Kelaka near Kabong District
Open site associated with Sung, blue and white, Annamese and Sawankhalok wares.

Sekadang Lingga
Associated with blue and white as well as Sung ceramics and local pottery.

Kanowit School
Open burial site associated with 18th and 19th century ceramics.

Song Secondary jar burial associated with Ming ceramics and glass beads.

West Mouth, Niah
Most important Stone Age site discovered in Borneo. Carbon-14 dating on charcoal at 100" = 39,600 Bp (=1,000 years). Skull at 96" = 39,000 years old. Associated finds are stone implements and food remains. Further inside the same cave mouth is a Neolithic burial site where over 166 burials had been recovered, associated with stone implements and pottery.

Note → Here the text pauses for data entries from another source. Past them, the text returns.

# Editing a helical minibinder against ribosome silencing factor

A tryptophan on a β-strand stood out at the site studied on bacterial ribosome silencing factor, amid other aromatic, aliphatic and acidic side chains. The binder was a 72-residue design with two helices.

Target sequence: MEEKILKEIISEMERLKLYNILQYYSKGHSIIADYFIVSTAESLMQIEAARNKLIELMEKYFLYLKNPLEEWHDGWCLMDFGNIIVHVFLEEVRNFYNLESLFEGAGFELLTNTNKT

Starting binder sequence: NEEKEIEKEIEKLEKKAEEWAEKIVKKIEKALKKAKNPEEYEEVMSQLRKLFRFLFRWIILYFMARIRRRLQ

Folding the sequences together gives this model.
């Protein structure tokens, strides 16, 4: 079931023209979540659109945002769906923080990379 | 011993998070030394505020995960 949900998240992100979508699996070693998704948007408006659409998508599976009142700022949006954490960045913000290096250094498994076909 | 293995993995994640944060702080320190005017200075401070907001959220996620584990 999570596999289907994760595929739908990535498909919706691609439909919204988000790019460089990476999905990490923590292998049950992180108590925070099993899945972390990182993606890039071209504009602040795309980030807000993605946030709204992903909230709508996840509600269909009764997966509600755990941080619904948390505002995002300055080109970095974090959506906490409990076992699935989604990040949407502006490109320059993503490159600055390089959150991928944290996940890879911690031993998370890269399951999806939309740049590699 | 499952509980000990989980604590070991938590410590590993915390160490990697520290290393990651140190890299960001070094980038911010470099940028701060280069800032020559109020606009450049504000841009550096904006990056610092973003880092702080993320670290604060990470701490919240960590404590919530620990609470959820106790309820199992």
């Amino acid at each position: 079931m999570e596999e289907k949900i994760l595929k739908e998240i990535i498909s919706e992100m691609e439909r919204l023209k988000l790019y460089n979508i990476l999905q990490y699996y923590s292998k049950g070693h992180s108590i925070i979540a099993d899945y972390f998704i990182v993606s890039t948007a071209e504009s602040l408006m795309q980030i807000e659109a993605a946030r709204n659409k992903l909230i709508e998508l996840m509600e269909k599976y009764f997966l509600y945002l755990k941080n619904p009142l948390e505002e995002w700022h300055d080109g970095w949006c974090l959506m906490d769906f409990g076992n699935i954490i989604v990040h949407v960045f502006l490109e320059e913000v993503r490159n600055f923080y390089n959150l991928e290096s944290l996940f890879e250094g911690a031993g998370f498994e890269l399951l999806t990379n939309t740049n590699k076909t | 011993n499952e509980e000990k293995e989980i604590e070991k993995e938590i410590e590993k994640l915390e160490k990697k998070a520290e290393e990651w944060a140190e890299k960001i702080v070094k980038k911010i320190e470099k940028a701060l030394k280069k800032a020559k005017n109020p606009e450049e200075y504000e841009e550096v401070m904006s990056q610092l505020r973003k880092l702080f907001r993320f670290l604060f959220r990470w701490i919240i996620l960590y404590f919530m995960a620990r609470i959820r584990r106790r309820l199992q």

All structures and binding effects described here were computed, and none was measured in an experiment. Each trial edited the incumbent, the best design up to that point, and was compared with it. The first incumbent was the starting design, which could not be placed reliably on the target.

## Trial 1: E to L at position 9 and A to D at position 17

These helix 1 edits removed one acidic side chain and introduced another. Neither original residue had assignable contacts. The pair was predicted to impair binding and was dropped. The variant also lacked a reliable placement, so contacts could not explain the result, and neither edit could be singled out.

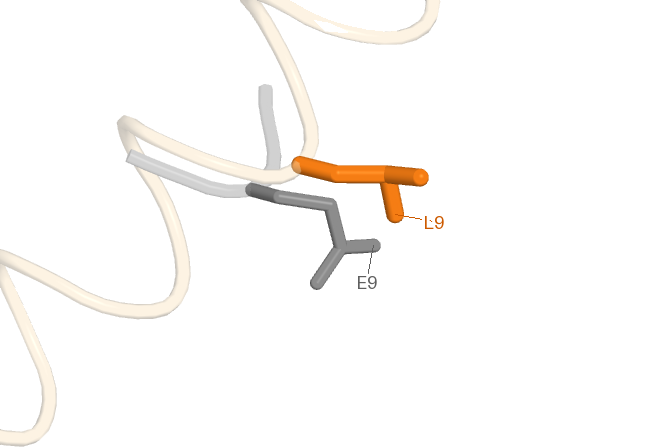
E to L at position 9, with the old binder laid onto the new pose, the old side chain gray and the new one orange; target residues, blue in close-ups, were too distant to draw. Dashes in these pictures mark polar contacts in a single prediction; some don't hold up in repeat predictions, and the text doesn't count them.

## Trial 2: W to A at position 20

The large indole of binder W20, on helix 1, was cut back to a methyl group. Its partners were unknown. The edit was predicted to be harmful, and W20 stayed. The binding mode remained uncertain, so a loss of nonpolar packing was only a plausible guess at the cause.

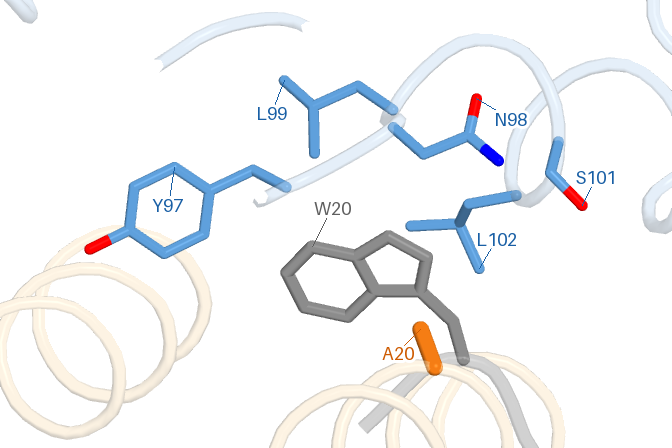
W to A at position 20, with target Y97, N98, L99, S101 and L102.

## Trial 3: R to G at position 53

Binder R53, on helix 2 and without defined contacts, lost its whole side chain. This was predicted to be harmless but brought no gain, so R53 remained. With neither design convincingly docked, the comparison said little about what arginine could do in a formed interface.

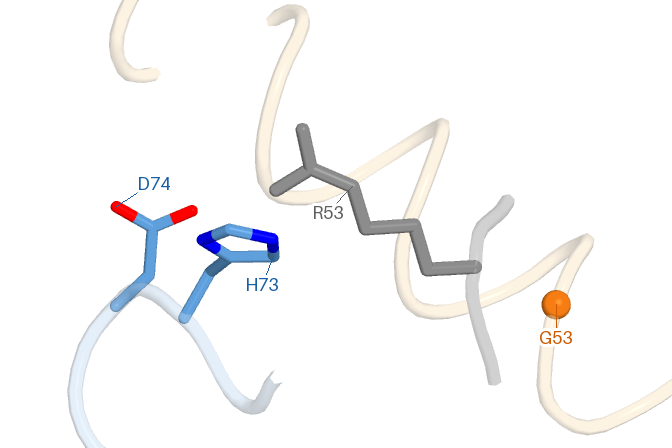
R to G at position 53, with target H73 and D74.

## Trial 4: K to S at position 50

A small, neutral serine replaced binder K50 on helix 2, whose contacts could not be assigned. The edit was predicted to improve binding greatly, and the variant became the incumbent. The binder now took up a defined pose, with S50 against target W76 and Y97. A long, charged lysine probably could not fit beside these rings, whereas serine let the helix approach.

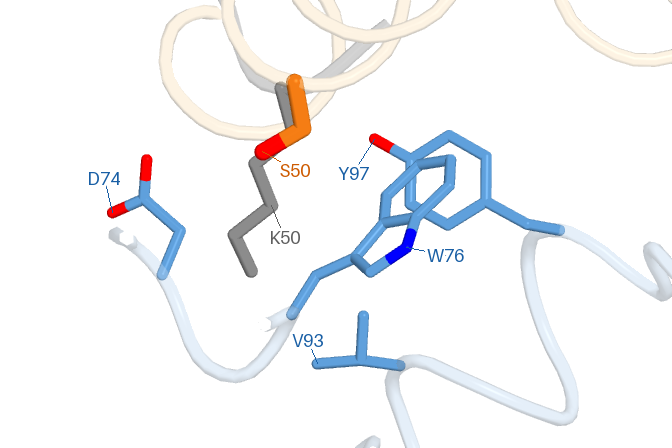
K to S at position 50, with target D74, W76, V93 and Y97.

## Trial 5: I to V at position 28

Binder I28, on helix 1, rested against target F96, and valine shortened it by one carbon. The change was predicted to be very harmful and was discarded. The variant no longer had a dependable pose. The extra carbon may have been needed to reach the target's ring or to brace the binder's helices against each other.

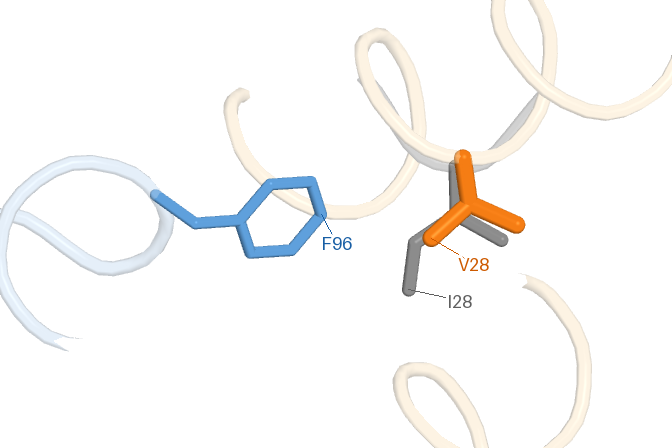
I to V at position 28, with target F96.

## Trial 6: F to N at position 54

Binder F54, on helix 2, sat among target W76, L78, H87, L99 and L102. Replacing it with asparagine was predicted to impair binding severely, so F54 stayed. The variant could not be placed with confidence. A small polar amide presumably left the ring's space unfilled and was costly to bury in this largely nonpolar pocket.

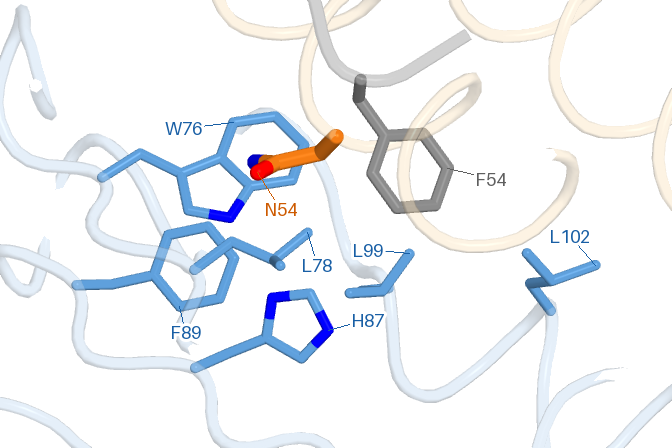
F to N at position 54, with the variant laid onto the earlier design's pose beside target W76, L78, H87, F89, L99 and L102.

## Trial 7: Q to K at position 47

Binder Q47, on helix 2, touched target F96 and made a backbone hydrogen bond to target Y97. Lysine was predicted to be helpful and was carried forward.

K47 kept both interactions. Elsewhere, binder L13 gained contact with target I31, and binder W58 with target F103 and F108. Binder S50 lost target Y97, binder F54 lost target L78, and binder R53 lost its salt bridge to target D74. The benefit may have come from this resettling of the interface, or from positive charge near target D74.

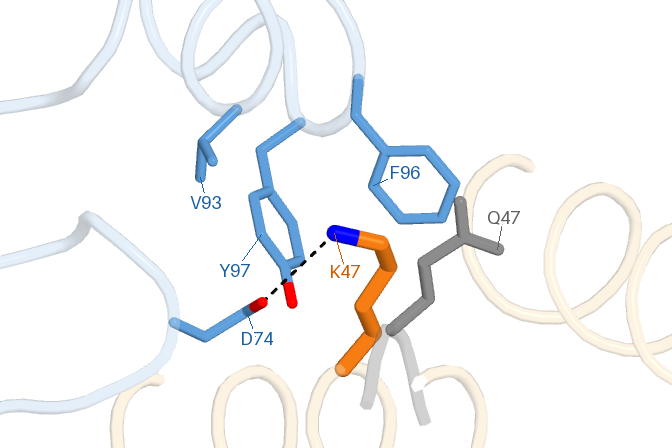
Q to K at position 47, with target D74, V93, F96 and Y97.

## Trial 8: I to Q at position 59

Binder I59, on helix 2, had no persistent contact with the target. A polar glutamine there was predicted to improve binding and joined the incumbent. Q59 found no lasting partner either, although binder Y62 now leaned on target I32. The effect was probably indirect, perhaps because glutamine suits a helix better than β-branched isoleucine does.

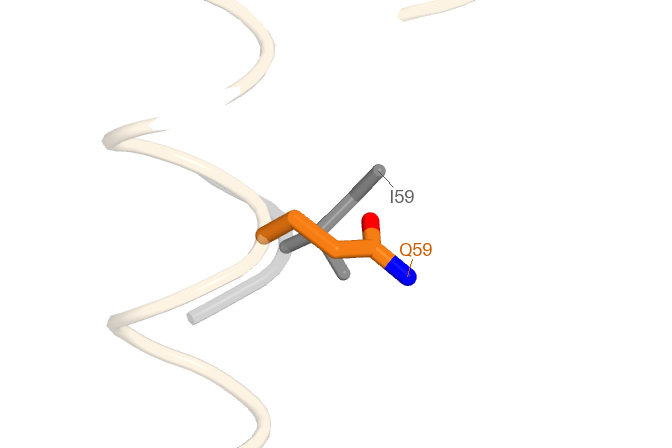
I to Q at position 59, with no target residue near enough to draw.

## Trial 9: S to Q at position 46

Two burials carried very early metal association.

Kain Hitam (“The Painted Cave”)
A separate cave high in a limestone island. 200 feet of wall paintings and floor littered with “death ships” with an abundance of bones, beads, porcelain and stoneware sherds, etc. Evidently this was the centre of elaborate prehistoric funerary rites, related to those still extant in the Niah River. C-14 dates on four “death ships” gave between 0 and 780 A.D.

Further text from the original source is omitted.